Abstract
Background: Impulsivity is a complex trait often studied in substance abuse and overeating disorders, but the exact nature of impulsivity traits and their contribution to these disorders are still debated. Thus, understanding how to measure impulsivity is essential for comprehending addictive behaviors. Objectives: Identify unique impulsivity traits specific to substance use and overeating. Methods: Impulsive Sensation Seeking (ImpSS) and Barratt’s Impulsivity scales (BIS) Scales were analyzed with a non-parametric factor analytic technique (discriminant correspondence analysis) to identify group-specific traits on 297 individuals from five groups: Marijuana (n = 88), Nicotine (n = 82), Overeaters (n = 27), Marijuauna + Nicotine (n = 63), and Controls (n = 37). Results: A significant overall factor structure revealed three components of impulsivity that explained respectively 50.19% (pperm < 0.0005), 24.18% (pperm < 0.0005), and 15.98% (pperm < 0.0005) of the variance. All groups were significantly different from one another. When analyzed together, the BIS and ImpSS produce a multi-factorial structure that identified the impulsivity traits specific to these groups. The group specific traits are (1) Control: low impulse, avoids thrill-seeking behaviors; (2) Marijuana: seeks mild sensation, is focused and attentive; (3) Marijuana + Nicotine: pursues thrill-seeking, lacks focus and attention; (4) Nicotine: lacks focus and planning; (5) Overeating: lacks focus, but plans (short and long term). Conclusions: Our results reveal impulsivity traits specific to each group. This may provide better criteria to define spectrums and trajectories – instead of categories – of symptoms for substance use and eating disorders.
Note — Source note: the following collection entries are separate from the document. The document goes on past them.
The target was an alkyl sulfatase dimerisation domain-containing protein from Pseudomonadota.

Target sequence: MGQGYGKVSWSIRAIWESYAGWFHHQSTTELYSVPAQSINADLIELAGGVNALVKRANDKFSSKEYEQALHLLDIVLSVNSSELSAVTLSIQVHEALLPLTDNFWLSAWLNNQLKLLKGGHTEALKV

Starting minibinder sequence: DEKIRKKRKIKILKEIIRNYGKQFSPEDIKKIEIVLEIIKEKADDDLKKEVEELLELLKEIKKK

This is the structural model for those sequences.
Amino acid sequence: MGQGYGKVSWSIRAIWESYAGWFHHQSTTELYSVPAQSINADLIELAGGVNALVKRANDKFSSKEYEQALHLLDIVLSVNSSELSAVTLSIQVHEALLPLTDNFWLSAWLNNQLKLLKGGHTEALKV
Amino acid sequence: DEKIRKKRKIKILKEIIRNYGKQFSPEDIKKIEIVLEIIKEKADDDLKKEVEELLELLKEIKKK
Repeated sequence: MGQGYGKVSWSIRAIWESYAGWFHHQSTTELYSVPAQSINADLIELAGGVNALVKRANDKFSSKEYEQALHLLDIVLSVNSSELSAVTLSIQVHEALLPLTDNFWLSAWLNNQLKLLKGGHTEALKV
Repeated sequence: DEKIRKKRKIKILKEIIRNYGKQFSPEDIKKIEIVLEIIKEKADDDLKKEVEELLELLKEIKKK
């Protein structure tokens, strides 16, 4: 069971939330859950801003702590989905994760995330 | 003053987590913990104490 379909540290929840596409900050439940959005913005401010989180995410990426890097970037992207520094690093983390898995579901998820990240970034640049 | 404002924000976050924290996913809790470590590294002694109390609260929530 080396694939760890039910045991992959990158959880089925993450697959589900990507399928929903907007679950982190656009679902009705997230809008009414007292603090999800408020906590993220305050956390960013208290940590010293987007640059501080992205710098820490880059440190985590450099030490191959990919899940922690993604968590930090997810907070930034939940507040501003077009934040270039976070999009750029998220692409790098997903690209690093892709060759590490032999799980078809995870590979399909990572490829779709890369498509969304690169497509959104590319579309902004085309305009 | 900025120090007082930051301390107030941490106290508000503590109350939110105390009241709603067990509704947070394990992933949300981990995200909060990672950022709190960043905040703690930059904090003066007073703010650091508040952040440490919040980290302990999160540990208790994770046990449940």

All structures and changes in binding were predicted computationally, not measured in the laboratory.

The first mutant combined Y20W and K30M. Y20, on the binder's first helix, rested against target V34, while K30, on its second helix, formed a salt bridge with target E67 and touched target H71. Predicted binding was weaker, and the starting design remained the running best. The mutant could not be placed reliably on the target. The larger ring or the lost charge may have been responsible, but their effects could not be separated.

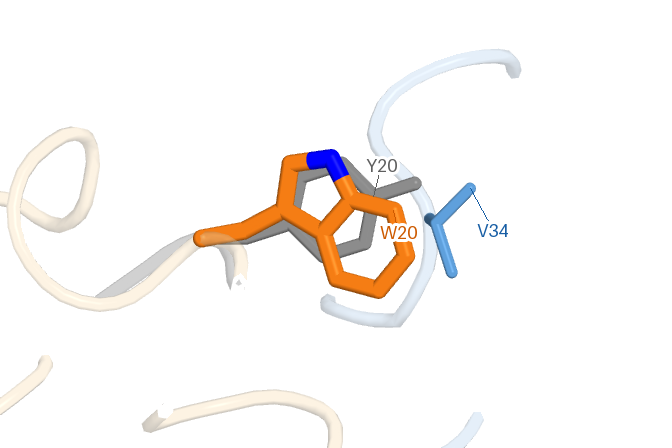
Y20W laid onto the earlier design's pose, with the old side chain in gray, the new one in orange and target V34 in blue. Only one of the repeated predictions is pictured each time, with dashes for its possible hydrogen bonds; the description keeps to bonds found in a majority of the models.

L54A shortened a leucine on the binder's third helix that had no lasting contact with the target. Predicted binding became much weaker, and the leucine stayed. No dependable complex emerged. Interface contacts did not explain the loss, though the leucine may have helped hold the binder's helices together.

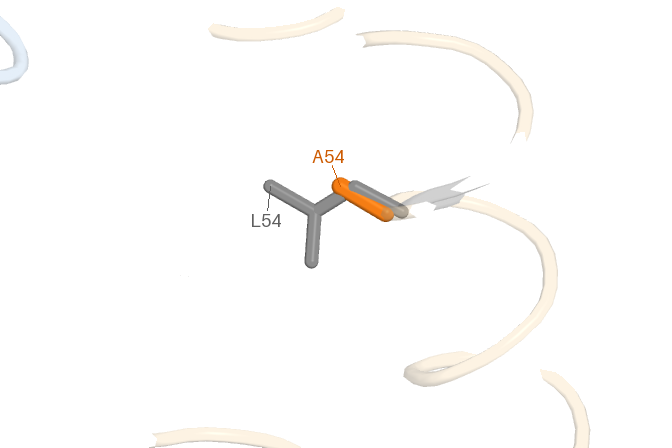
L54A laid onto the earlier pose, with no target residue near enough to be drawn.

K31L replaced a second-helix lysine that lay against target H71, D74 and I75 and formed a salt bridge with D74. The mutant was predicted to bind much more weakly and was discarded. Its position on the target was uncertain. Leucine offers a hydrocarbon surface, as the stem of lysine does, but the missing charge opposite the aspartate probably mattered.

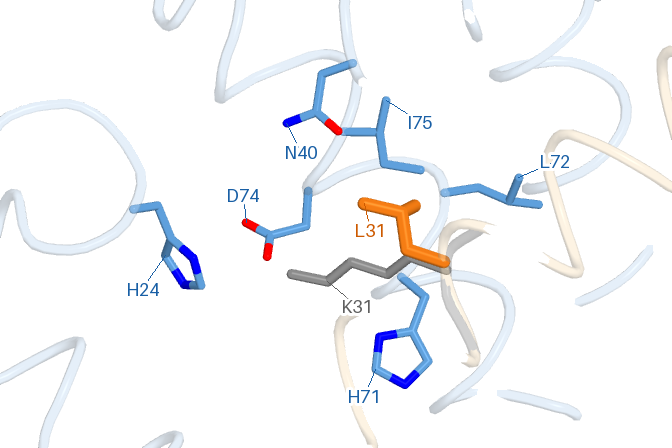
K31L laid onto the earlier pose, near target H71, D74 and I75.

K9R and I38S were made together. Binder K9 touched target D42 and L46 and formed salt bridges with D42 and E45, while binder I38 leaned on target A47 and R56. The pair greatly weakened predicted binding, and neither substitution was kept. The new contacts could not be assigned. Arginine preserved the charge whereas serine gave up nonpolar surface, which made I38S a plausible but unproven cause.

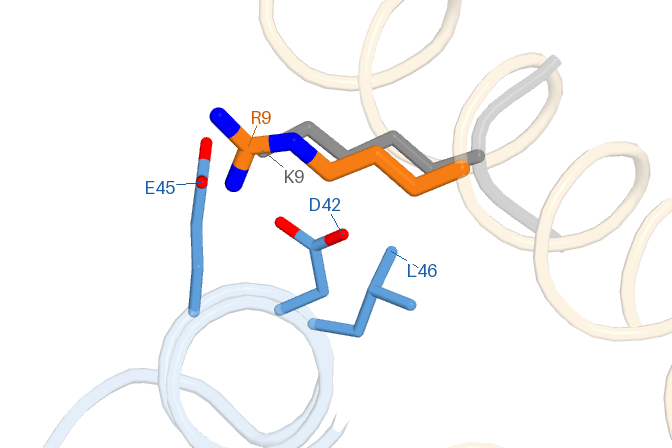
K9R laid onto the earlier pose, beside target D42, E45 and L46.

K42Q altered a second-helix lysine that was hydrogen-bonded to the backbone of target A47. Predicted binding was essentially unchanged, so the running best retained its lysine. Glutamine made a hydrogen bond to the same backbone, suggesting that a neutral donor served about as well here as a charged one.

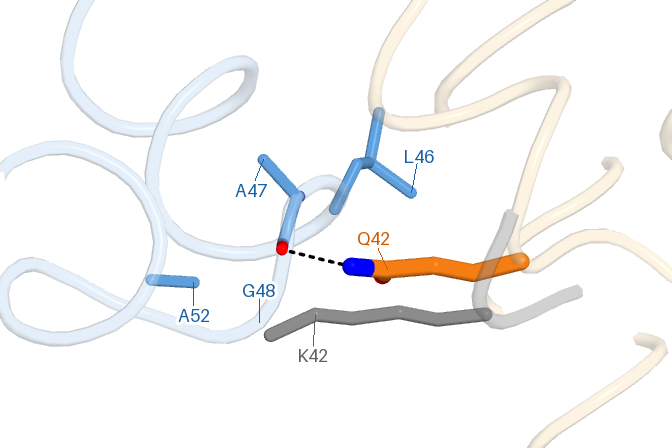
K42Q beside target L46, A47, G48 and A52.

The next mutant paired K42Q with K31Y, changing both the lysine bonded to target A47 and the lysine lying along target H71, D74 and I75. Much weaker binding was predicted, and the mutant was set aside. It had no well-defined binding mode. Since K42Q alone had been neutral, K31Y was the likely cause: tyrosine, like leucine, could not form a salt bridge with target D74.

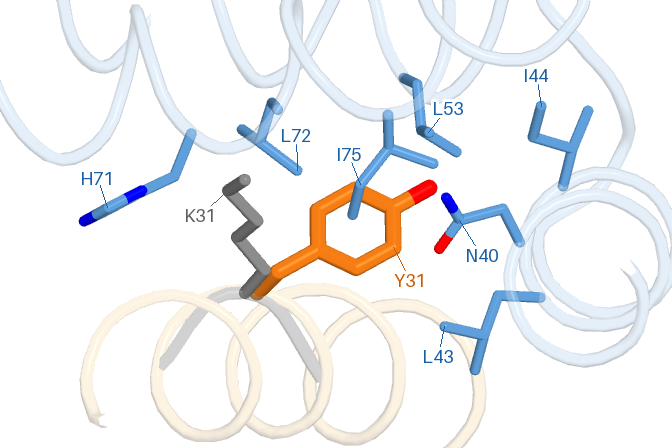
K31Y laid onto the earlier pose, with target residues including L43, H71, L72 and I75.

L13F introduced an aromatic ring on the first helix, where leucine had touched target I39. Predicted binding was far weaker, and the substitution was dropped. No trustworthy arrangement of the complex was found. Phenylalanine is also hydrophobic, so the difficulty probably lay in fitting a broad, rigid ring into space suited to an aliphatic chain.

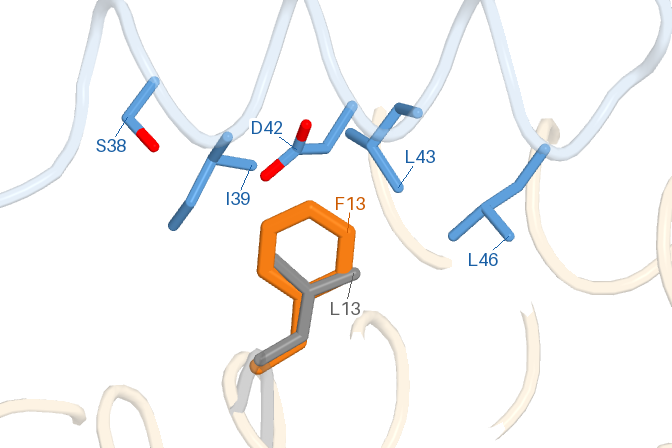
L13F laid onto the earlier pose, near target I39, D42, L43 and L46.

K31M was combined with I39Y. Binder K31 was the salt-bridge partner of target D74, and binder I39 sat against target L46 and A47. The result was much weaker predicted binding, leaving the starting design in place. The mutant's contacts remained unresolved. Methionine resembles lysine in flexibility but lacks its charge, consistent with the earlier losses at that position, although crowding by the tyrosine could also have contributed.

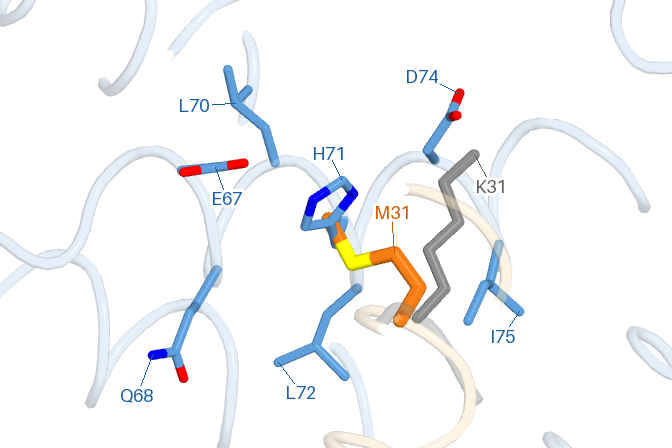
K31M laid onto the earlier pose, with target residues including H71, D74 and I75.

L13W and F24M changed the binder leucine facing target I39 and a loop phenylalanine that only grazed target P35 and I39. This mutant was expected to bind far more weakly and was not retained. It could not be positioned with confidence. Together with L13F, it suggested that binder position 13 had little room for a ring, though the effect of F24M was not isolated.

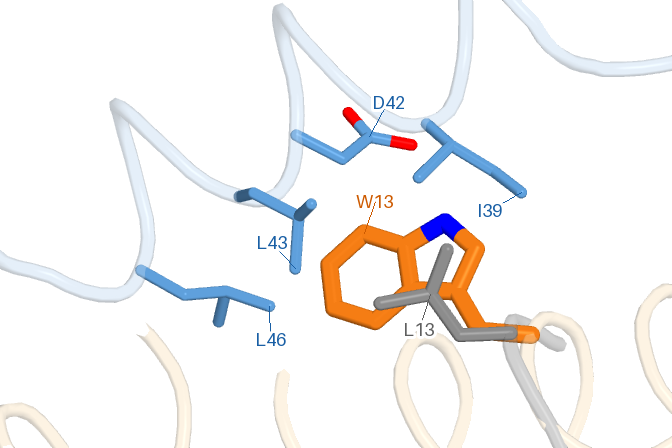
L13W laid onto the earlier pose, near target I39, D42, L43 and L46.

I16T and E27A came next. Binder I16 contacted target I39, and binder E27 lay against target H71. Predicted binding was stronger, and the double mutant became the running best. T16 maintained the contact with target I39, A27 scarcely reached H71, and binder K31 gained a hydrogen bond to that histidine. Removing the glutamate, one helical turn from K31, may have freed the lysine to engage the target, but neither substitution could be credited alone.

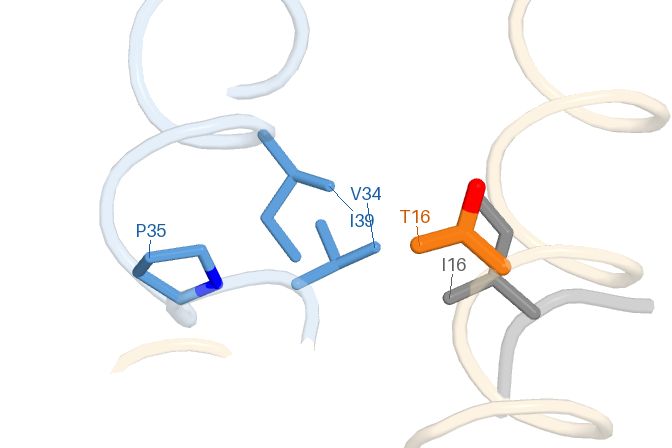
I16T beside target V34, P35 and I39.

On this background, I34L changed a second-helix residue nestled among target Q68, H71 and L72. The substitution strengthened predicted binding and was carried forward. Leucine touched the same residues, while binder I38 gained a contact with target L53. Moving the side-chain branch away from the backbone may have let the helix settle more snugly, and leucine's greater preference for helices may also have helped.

Defining symptomatic spectrums could be an important step forward in diagnostic strategies.
Acknowledgements
Part of this work was supported by grants from NIDA for marijuana studies (K01 DA021632-01A1 to FMF) and The Mind Research Network for control, nicotine, and obesity studies (Institutional Grant to FMF). FMF and DB are currently supported by NIDA (R01 DA030344-01 and F31 DA035039-01A1, respectively). DB and HA created some of the open source software used for analysis in this manuscript (TExPosition and TInPosition). The authors would like to thank Ursula Myers and Michelle Coyazo for their role in data collection. They would also like to thank two anonymous reviewers and the editor for useful comments on previous drafts of this paper.